By David Sole
The right of oppressed nations to self-determination was a concept argued for and implemented by the great Russian revolutionary V. I. Lenin. Some socialist contemporaries of Lenin in the early 1900s argued that no special demands needed to be raised in regard to nations suffering subjugation from larger or more powerful nationalities. They believed that the coming socialist revolution would solve those inequalities.
Lenin, however, understood that historical oppression of one nation over another could not be ignored. To build the strongest movement against a powerful oppressor nation, like the Russian Empire before 1917, the socialists, champions of the whole working class, had to recognize the rights of the oppressed nations to self-determination, even if this meant separation. Only then could unity be feasible when oppressed people saw that socialists from the oppressor nation were committed to getting the boot heel off the necks of the oppressed.

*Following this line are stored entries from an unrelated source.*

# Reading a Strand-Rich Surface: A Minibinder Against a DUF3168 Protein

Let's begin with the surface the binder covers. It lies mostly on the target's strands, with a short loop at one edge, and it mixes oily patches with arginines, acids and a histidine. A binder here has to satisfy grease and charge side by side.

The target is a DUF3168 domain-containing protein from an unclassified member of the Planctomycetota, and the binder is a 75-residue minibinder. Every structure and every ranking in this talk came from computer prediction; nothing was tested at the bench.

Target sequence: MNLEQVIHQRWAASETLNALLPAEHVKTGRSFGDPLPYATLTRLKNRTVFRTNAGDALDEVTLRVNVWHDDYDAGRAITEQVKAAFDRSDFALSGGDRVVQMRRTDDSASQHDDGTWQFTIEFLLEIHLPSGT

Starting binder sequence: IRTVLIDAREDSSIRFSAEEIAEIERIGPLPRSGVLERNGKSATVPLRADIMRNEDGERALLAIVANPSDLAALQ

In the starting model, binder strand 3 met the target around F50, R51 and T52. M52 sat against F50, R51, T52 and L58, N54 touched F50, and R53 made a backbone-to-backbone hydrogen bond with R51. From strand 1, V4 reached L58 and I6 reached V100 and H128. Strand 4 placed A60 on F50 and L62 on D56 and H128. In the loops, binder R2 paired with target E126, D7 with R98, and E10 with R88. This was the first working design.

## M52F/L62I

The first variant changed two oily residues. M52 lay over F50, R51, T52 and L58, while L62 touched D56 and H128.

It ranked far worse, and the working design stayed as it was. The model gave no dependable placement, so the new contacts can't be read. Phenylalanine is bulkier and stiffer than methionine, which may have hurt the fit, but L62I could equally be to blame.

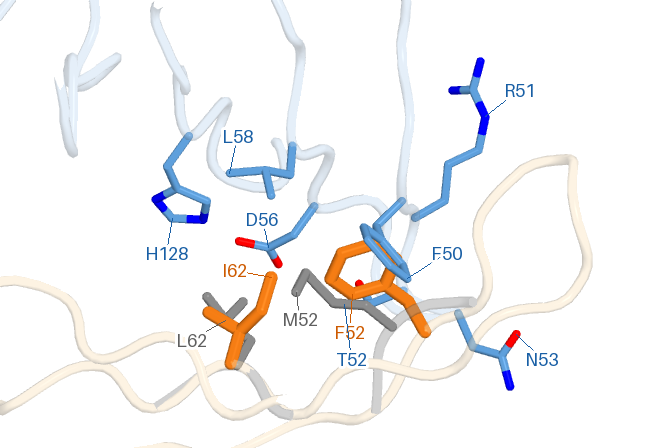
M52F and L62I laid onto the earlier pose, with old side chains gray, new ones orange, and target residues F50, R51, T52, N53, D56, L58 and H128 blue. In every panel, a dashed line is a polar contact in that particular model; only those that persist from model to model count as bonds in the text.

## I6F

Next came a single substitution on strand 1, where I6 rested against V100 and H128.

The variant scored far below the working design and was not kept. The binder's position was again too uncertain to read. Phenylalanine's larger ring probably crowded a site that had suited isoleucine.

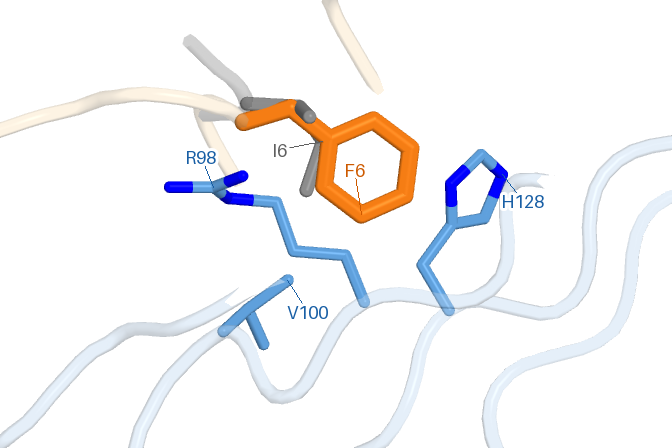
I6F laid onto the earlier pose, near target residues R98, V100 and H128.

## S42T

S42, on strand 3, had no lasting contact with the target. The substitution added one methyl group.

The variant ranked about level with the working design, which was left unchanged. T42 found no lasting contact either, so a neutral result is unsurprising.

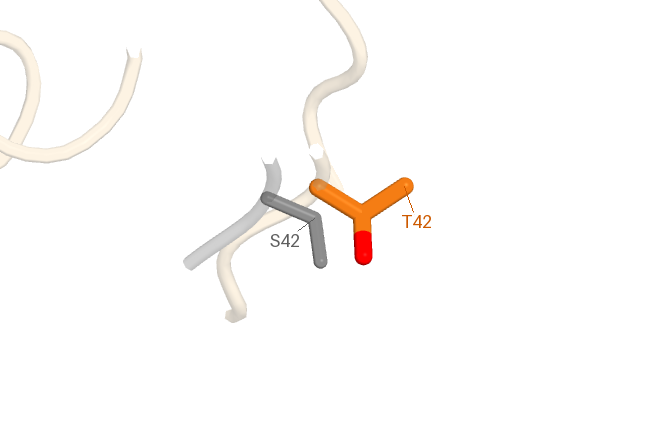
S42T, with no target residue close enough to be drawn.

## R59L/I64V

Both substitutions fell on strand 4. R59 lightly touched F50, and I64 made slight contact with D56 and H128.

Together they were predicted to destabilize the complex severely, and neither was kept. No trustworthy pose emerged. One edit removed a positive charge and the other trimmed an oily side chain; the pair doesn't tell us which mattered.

The great Russian Revolution of 1917 overthrew the hated Tsar and placed the working class into power. Many of the nations that had been held captive in the Russian Empire’s “prison house of nations” opted to federate into the Union of Soviet Socialist Republics. A feature of the revolutionary government formed after 1917 was to establish one of the two houses making up their congress with equal representation of each and every nationality in the USSR.

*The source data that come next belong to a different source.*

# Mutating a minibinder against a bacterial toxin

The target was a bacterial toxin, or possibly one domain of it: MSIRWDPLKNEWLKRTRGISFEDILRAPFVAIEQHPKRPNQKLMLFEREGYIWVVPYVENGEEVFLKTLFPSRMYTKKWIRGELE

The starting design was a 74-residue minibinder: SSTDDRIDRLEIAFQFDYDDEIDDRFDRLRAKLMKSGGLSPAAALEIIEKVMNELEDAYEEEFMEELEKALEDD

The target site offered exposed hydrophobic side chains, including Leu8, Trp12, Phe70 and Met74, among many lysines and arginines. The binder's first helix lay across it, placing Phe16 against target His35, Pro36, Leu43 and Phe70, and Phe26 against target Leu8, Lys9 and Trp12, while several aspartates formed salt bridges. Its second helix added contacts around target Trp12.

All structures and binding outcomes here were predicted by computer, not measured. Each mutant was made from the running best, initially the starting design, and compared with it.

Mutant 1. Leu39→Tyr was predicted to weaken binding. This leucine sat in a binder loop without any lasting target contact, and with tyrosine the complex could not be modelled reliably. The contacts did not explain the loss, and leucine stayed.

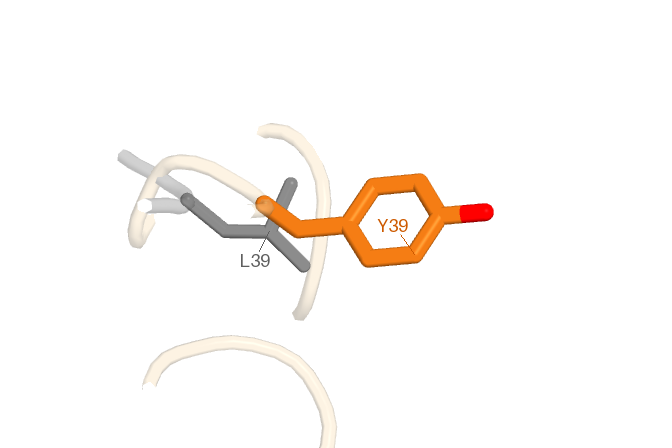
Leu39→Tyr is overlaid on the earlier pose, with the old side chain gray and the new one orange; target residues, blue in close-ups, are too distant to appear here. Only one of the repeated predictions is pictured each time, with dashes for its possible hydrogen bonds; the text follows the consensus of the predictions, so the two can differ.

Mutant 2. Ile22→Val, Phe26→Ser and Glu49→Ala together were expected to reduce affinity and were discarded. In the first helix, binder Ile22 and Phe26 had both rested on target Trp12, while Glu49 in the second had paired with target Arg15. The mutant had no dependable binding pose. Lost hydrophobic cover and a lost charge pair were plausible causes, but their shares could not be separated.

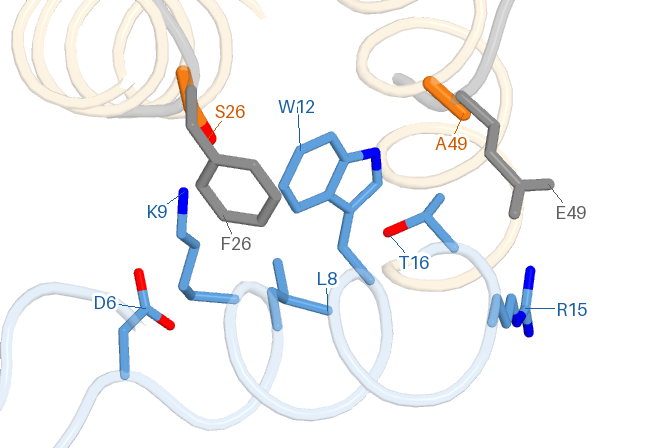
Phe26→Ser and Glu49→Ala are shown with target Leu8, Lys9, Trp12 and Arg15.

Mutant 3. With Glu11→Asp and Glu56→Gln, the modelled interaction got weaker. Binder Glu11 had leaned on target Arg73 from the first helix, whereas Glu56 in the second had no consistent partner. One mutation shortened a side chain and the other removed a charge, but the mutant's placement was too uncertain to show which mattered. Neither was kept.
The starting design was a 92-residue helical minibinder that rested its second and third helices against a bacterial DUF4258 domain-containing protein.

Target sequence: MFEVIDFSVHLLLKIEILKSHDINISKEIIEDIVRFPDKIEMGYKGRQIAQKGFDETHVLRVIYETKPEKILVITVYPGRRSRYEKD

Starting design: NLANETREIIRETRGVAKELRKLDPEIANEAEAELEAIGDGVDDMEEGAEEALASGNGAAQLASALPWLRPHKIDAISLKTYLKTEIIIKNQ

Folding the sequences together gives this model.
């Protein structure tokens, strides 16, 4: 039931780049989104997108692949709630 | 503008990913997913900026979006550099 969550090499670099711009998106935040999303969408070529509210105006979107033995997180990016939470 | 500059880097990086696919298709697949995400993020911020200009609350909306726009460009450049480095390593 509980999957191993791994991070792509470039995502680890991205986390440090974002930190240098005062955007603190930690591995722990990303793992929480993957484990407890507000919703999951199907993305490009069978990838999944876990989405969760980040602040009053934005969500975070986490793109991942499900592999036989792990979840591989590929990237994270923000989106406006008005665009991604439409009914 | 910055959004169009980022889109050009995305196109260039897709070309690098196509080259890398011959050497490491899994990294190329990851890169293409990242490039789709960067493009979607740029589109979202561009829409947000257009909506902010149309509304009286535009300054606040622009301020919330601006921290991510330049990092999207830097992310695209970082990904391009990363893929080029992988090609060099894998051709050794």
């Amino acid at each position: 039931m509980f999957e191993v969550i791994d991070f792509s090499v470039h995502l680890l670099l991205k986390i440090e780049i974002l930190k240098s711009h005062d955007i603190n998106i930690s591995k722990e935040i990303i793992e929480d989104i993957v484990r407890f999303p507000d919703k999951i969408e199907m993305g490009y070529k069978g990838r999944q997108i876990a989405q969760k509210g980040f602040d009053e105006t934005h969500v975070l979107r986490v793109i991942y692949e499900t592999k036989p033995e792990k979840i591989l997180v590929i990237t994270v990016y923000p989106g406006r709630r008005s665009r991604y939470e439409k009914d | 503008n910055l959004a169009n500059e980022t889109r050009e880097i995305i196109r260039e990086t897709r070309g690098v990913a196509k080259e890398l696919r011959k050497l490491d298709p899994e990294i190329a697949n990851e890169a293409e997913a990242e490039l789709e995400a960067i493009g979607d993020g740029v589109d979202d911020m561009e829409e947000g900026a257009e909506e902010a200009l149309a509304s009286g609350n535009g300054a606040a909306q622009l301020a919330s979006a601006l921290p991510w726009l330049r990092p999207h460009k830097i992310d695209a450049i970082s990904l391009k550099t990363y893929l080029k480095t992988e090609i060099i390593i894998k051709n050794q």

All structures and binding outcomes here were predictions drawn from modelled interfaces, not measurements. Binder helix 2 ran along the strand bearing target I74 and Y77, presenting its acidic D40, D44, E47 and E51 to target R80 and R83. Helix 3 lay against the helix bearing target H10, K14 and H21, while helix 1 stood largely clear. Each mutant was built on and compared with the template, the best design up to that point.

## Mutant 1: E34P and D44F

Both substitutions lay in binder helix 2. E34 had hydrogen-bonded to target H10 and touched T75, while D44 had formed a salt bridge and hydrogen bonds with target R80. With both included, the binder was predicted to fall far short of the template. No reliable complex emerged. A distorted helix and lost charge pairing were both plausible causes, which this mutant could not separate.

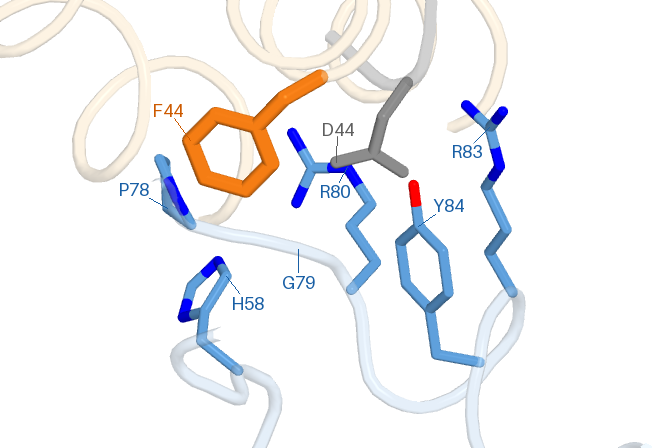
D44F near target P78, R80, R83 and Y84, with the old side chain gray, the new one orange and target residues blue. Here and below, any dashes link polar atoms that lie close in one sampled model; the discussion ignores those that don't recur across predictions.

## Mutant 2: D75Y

At the very same time all the western imperialist powers waged a war to overthrow the new revolution. Starting in 1918, over 250,000 troops from over 12 different foreign nations surrounded the budding workers’ state, including U.S. troops. They remained and fought for several years, finally to all be defeated and withdrawn.
U.S. President Woodrow Wilson took up the slogan of “self-determination” toward the end of the First World War (1914-1918). This was taken straight from Lenin in a cynical effort to influence oppressed nations and nationalities as a wartime strategy. There was no serious consideration among the western colonial and imperialist powers to implement the principle.
Self-determination for oppressed nations cannot be viewed as an absolute rule. It is a duty of socialists to respect that right. But it makes no sense to apply it to situations where a nation has enlisted itself into the service of imperialist aggression and expansion.
Today Ukraine has become the pawn of United States imperialism and militarism. It is fighting a proxy war on behalf of the U.S. and its European allies. Washington’s goal is to dominate and occupy all of Eastern Europe and Scandinavia with NATO bases, troops and missiles. This includes the aim of regime change in the Russian Federation, which, while no longer socialist, still maintains its own economic independence.
The U.S. government has approved sending another $40 billion in weaponry to Ukraine on top of the estimated $10 billion previously approved in the past few months, enriching the U.S. war industry. European Union nations are funneling billions more of armaments.
It should also be recalled that the U.S. Central Intelligence Agency (CIA) engineered the 2014 coup d’etat that overthrew the elected neutral leaning president in Kyiv, Ukraine and installed an anti-Russian, pro-U.S. right-wing regime. That regime was given military training and weapons with the aim to make it part of NATO for the past 8 years.
Ukraine’s government, which some phony “progressives” in the U.S. argue must be given “self-determination,” also has waged internal war against ethnic Russian Ukrainians in the Donbas region, causing over 14,000 deaths.
The right of self-determination of oppressed nations must not be twisted to become a slogan to cover up the crimes of U.S. imperialism in its unrelenting fight to dominate and exploit the people and resources of the entire world.